In the same way, Jesus willingly took our place on the cross of Calvary. He was our substitute. The Bible says, “He Himself bore our sins in his body on the tree; so that, having died to sins, we might live for righteousness. By his wounds you have been healed” (1 Peter 2:24).

The USS Squalus story does not end there. The day it sank, thirty-three surviving crewmembers were trapped inside the sub, 243 feet beneath the Atlantic’s surface, on the ocean floor. The desperate men, unable to save themselves, huddled around a lamp in a forward torpedo room as they were quickly running out of oxygen.

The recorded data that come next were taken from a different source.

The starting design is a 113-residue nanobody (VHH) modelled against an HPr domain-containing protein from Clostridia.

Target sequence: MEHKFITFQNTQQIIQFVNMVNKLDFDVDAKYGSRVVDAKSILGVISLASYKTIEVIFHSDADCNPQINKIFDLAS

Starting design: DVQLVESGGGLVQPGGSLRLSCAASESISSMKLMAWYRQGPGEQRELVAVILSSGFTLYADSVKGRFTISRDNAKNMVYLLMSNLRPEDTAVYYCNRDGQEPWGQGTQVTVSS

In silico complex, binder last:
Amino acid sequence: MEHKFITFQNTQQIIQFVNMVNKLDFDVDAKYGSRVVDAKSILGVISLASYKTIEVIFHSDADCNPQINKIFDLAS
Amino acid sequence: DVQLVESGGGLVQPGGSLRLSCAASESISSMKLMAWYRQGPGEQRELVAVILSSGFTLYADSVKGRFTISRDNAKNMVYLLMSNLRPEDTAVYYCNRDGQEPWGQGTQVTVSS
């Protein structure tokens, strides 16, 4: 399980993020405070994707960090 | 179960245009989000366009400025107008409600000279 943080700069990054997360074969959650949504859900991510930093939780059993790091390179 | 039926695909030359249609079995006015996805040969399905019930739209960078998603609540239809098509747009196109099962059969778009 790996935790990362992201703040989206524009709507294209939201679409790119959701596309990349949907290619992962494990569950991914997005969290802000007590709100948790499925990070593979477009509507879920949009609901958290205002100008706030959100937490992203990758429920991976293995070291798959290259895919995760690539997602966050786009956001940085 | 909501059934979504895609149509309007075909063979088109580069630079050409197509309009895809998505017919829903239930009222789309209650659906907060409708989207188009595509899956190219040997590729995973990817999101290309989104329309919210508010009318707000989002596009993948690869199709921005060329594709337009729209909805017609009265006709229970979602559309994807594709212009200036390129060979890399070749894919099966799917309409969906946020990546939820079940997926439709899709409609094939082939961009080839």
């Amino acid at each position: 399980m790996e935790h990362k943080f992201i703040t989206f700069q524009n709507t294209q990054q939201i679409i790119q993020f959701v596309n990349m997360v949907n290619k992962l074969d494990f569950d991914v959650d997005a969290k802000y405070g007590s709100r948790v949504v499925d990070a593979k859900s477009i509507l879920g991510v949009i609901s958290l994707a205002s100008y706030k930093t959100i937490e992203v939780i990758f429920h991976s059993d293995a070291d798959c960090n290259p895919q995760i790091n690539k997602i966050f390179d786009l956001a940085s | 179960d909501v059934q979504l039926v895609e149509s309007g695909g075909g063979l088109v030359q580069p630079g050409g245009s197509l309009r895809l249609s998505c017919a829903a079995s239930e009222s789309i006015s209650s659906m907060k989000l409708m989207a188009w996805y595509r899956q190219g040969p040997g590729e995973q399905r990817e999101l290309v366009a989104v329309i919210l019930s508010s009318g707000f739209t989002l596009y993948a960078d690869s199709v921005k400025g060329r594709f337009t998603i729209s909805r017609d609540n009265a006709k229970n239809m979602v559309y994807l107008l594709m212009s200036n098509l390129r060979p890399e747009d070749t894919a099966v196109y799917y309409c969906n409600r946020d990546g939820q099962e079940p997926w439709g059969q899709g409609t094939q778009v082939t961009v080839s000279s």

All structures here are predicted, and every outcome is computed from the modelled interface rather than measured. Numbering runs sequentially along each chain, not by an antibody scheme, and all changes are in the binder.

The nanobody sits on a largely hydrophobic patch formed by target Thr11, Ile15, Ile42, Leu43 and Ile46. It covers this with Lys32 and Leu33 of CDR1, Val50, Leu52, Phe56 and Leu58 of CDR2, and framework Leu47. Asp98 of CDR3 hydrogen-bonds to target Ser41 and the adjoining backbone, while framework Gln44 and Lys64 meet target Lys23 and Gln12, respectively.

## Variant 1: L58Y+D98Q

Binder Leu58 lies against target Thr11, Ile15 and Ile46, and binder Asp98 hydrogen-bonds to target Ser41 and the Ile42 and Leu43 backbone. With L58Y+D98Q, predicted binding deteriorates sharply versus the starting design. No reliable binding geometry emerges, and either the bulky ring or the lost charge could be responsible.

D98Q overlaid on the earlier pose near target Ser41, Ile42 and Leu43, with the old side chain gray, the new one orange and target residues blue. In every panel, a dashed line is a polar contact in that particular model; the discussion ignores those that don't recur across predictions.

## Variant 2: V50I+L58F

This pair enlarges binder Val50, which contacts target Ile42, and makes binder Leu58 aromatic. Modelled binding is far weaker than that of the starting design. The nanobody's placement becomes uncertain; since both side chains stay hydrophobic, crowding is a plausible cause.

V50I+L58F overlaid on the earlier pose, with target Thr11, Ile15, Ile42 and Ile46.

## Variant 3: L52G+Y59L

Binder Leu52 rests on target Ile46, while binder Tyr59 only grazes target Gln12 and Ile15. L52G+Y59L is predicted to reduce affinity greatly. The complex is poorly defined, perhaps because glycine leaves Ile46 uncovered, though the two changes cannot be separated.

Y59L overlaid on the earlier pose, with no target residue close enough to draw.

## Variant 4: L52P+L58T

The Navy sent a crew of four enlisted rescue divers. They reached the downed vessel. The only way the surviving Squalus crewmen could communicate with the rescuers was through Morse Code tapped by a hammer on the interior sub hull. One of the messages from the anxious men was “Is there any hope?” The answer was “YES”. All 33 souls were saved!

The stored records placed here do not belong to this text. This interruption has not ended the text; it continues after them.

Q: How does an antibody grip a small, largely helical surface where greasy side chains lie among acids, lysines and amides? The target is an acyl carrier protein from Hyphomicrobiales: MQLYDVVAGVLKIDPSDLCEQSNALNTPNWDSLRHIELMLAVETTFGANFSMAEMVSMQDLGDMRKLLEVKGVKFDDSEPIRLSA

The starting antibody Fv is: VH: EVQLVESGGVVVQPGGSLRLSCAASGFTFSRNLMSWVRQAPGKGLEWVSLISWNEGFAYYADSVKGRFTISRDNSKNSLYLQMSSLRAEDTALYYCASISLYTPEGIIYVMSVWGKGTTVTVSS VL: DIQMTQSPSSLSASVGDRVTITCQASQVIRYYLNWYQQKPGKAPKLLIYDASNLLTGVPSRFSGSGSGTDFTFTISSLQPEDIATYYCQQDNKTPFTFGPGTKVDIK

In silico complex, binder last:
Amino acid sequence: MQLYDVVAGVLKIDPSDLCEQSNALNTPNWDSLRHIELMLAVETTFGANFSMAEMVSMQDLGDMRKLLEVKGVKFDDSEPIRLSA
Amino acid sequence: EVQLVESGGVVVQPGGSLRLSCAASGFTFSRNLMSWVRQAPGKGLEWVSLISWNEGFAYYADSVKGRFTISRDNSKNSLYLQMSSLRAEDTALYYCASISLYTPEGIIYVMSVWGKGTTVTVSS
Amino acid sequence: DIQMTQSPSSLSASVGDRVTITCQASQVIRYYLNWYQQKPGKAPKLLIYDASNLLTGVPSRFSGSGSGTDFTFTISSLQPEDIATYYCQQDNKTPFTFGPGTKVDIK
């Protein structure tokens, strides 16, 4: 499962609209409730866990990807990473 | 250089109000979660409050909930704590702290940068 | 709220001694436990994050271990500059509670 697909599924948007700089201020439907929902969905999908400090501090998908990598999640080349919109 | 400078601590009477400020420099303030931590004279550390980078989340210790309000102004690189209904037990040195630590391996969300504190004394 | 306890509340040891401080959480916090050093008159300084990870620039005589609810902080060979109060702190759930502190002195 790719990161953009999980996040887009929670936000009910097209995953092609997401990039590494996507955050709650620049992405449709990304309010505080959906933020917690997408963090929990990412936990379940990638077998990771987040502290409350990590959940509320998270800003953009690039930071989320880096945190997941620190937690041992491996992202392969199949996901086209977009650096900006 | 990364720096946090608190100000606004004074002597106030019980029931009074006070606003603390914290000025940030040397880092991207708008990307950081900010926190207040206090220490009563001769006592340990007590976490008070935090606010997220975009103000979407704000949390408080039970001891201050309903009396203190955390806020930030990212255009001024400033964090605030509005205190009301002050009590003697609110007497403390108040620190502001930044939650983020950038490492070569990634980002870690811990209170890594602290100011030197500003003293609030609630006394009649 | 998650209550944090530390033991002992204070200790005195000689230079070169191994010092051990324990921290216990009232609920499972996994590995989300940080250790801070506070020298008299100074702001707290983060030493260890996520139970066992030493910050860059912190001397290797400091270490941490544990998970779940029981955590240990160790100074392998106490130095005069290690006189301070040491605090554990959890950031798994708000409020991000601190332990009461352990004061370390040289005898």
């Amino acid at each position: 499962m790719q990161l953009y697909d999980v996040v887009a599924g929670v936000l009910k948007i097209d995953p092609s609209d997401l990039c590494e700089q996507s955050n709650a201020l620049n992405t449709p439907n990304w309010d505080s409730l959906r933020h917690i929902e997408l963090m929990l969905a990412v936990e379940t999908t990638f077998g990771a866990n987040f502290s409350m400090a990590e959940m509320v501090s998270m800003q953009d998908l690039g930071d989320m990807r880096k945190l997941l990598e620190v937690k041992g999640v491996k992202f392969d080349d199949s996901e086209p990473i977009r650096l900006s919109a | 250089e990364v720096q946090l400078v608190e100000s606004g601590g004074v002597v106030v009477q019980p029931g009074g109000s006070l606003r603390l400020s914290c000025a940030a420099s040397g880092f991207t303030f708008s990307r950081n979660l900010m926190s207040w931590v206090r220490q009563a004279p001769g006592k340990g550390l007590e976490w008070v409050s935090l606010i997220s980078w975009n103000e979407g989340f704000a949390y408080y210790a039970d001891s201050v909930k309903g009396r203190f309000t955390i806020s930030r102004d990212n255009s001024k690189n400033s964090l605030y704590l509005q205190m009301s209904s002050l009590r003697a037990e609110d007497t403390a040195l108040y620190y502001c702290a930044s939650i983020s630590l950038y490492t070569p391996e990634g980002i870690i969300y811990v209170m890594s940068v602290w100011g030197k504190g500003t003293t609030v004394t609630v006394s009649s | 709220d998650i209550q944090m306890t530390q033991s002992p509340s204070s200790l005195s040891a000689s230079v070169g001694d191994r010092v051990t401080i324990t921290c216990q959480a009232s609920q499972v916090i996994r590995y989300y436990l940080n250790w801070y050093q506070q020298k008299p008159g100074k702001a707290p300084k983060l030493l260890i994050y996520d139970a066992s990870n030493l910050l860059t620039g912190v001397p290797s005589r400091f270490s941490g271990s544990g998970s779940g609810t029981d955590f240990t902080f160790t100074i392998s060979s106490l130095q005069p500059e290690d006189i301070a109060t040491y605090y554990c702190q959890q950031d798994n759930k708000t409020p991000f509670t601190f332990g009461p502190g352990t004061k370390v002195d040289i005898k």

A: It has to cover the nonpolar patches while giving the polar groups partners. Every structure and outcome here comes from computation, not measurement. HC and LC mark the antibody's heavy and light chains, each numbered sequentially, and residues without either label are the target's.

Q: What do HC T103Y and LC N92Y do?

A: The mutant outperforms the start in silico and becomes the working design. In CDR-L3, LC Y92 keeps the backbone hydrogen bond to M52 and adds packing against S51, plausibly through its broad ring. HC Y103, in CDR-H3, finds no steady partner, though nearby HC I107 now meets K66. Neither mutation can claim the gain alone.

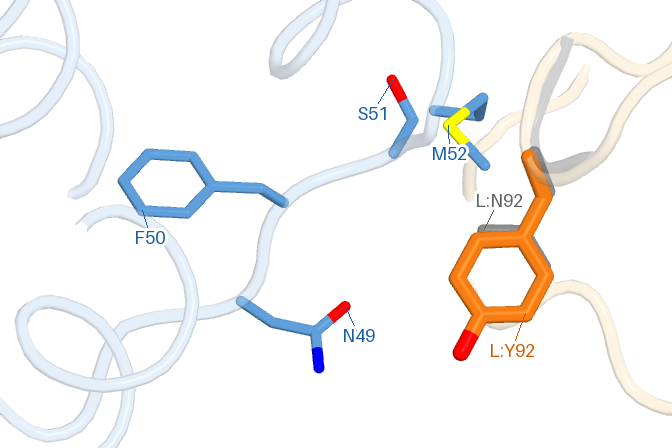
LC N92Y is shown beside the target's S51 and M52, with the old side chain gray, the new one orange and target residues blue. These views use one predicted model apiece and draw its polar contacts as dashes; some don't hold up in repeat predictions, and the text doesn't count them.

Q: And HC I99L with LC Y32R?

As a postscript, the US Navy did not leave the Squalus on the ocean floor. They “raised” it, renamed it the USS Sailfish, and commissioned it into service during World War II.

In the same way, because Jesus, our Substitute, rose from the dead (Mark 16:6), He raises us to “walk in newness of life”(Romans 6:4), gives us a “new name” (Revelation 2:17), and commissions us to go and tell our lost and dying world that “there is hope” only in the risen Christ (1 Peter 1:3). Share that good news with someone who needs to hear it.